Her neighbors held her back from going back inside until firefighters and emergency medical services arrived. Firefighters went into her home and Bunch was taken to the hospital without seeing if her son was brought out of their home.
“I wasn’t told that my son had died in the fire until after I reached the hospital, so I was pretty calm– everyone assured me that they got him,” Bunch said.
Bunch was arrested five days later for murder and for arson, after the Bureau of Alcohol, Tobacco, Firearms and Explosives (ATF) chemists falsified results as to how the fire started and the fireman changed their story to make it look like Bunch had intentionally killed her son. Bunch was convicted on both charges.
At the time of her incarceration and throughout her first few months in prison, Bunch was pregnant. She highlighted the discrepancies in the prison healthcare system, in her prenatal car and particularly during her labor.
“Finally one of the officers was like ‘Why hasn’t anyone checked on her? She’s pregnant,’” Bunch said.
She was finally taken to the hospital after being told there were complications with the baby when there were none. After the hospital acquired the medical records the prison didn’t have, Bunch was scheduled for a cesarean section.
When she was back at the prison after her surgery, Bunch pulled all of her staples from her wound and the infirmary only noticed after a week. Bunch was given a bandage and told not to use the stairs, but was not seen by a doctor after that.

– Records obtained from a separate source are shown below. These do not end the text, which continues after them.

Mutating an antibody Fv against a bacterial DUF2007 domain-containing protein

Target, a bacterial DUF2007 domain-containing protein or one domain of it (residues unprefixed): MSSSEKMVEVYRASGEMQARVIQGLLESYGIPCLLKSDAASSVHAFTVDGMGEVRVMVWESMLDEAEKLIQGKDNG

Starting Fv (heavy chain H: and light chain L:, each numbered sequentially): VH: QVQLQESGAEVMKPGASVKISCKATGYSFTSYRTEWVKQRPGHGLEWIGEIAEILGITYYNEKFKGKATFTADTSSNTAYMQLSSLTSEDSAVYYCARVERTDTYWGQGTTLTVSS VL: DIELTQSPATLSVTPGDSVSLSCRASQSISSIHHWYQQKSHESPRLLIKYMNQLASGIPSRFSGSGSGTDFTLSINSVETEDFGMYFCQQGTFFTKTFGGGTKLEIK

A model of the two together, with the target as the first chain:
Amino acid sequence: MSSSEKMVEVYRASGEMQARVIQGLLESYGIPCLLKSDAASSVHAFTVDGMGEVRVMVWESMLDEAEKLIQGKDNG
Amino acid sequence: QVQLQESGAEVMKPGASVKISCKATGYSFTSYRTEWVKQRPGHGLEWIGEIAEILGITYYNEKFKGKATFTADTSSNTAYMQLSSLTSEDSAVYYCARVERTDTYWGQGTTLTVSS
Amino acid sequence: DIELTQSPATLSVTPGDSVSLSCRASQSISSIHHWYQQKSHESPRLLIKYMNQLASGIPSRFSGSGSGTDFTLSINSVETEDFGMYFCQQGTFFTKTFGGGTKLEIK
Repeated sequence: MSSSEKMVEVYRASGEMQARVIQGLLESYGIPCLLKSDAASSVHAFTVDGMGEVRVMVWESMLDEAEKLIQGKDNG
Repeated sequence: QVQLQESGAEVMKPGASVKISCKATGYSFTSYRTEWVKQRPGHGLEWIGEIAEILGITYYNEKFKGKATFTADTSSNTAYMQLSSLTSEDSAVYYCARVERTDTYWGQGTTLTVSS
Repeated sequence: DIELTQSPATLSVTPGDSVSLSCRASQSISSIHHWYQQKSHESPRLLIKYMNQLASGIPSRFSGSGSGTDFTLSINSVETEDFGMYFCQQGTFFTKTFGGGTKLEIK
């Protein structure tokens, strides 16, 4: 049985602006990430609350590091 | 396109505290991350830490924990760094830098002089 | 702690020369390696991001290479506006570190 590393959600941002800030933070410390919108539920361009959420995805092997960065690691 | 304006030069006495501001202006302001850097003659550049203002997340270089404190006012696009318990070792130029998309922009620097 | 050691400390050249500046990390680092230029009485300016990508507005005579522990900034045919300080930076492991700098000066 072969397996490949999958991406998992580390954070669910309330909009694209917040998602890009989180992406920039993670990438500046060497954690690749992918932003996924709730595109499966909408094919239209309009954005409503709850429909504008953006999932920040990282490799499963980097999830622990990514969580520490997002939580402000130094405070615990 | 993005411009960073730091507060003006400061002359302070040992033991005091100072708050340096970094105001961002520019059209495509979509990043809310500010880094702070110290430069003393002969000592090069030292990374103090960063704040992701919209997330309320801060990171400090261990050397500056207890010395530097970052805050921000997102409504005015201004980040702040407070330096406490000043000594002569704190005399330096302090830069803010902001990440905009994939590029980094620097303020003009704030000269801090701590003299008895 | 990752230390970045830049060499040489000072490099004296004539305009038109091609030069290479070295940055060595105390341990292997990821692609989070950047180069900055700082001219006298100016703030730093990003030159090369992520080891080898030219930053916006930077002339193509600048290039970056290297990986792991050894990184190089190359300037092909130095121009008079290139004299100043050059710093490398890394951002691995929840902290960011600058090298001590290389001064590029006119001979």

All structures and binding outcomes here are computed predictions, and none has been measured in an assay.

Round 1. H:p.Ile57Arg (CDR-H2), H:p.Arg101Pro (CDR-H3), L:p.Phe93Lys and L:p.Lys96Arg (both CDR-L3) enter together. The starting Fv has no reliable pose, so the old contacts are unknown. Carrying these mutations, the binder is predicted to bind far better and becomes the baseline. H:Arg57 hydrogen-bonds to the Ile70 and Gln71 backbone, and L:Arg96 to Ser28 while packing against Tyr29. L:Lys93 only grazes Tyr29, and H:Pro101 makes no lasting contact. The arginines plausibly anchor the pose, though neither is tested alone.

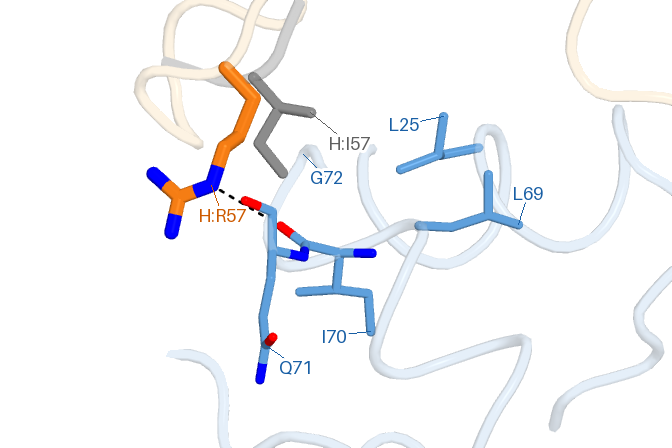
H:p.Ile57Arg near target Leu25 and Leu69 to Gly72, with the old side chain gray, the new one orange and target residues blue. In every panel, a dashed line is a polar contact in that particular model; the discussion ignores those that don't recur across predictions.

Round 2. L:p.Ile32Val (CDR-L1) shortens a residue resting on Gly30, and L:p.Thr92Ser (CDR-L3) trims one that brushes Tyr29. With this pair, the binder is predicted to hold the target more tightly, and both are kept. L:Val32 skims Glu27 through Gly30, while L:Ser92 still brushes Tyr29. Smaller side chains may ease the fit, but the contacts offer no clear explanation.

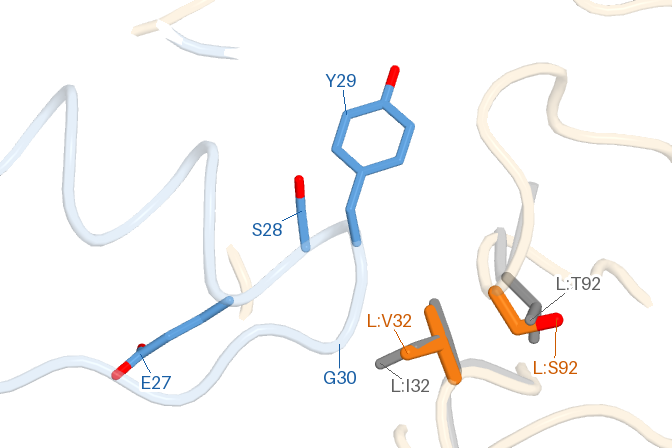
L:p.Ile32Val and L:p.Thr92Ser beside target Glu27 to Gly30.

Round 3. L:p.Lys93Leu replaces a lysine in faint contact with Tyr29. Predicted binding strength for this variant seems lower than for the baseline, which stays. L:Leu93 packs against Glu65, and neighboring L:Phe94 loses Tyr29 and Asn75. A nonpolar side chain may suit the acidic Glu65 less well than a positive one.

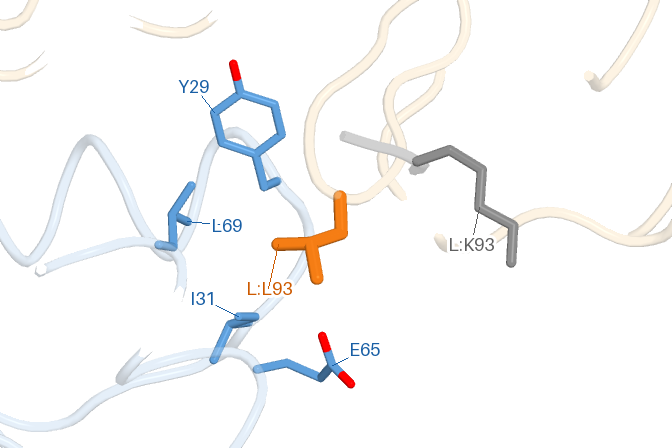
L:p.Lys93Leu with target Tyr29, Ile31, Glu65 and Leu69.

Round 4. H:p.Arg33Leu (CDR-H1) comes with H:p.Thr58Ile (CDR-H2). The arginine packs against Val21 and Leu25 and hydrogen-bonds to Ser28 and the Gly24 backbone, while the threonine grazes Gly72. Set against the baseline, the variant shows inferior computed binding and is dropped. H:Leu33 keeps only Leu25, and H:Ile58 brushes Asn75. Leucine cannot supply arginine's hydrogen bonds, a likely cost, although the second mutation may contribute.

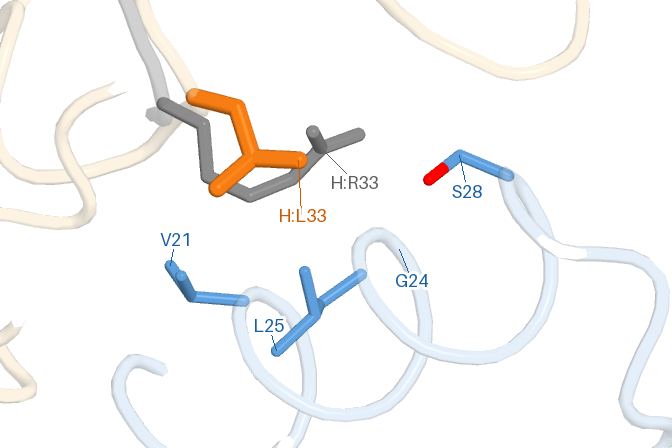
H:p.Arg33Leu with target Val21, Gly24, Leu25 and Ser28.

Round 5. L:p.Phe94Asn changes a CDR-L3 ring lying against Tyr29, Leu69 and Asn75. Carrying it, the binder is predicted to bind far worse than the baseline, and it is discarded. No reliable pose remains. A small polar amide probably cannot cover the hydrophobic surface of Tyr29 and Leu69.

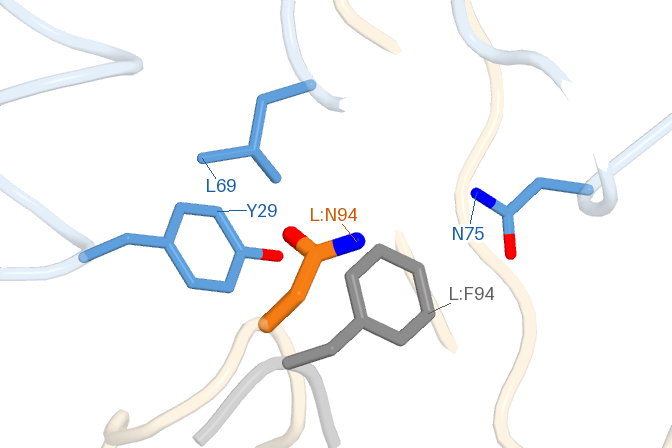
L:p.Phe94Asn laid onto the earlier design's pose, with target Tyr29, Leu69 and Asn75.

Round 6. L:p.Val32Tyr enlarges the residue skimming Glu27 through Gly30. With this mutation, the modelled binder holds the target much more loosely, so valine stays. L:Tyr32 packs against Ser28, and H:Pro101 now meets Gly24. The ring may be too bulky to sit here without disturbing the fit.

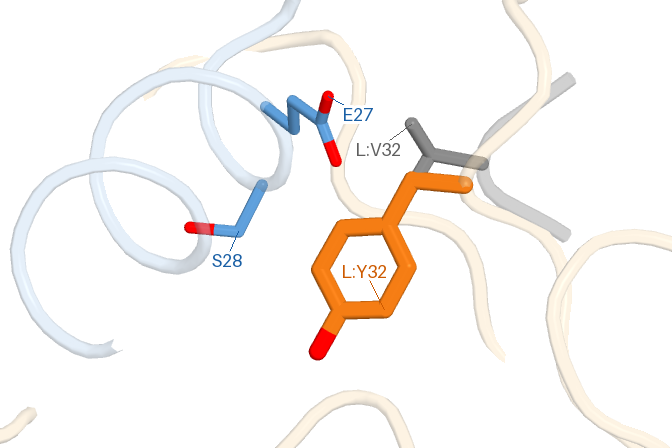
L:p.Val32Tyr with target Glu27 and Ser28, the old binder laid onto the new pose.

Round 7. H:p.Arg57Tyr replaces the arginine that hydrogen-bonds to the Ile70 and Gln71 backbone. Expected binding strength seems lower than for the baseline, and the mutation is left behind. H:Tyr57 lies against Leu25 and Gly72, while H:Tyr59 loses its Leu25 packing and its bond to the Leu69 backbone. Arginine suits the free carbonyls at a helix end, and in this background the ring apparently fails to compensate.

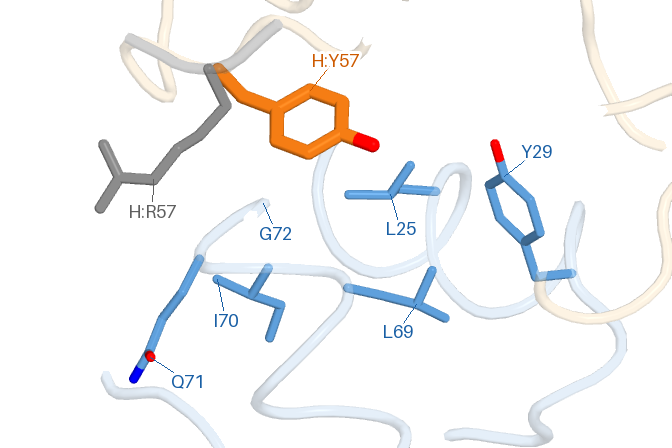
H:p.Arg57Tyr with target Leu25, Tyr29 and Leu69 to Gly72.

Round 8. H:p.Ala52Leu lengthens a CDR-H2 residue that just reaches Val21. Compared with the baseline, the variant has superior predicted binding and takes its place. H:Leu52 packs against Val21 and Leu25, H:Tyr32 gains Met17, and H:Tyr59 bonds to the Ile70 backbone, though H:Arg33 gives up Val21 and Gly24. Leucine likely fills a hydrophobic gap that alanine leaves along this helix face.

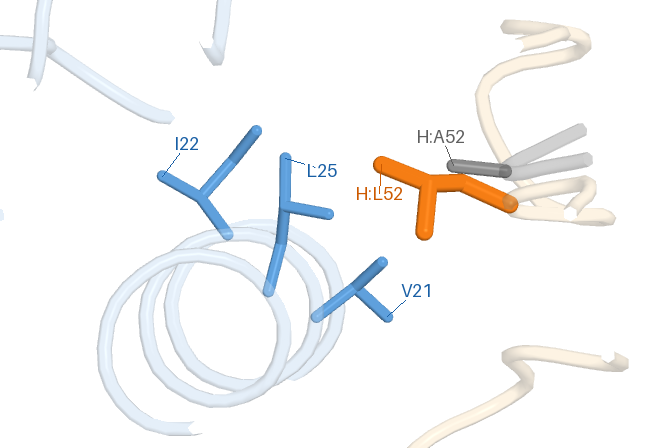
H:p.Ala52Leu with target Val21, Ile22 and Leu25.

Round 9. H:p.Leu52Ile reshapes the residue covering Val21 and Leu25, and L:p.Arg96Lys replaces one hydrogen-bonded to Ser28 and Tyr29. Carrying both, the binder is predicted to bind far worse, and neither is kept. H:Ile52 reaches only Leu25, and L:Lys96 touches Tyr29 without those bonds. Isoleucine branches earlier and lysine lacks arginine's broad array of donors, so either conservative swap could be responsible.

After writing to many innocence projects, the Women’s Project at Northwestern University took up her case, and was able to get her exonerated in 2012, a staggering 17 years after being convicted.
Her readjustment to the world has been difficult in ways, since there will always be people who believe she is guilty even after being exonerated. She also still has anger from having so much of her life taken away, but is using it to help with her advocacy and reform work.
Part of her advocacy work is helping women who have been exonerated and helping women in the prison system who have yet to be exonerated but are innocent.
“There are over 3,500 on the national registry, 8% of those are women, so less than 300 women have come home– of the pens that came home, 78% were when no crime occurred,” Bunch said.
In these cases, tragic accidents happened, and the women who were daughters, wives or mothers, were convicted of doing harm to those that they loved. These women are villainized for wearing too much makeup and for what they wore in court in order to get convicted because they have broken the caretaker role that they have been placed into as women by society.
Bunch also speaks and works for the women’s project at Northwestern University, who got her exonerated and for the National Innocence project in New York. She has spoken in the Illinois State House about compensation for exonerees, as well as other legislation in other states.
Bunch works with other exonerees and people who are innocent and no longer in prison but not fully exonerated, such as those with clemency. She has also worked with police academies in Illinois to better help them understand how to prevent wrongful convictions.
But, she says that speaking to young people are her favorite speaking engagements because it is the younger generations who have the power in their hands to help incite change in the justice system.
“Colleges are my favorite place, high schools too– those are the speaking engagements where I feel like it’s rippling out,” Bunch said.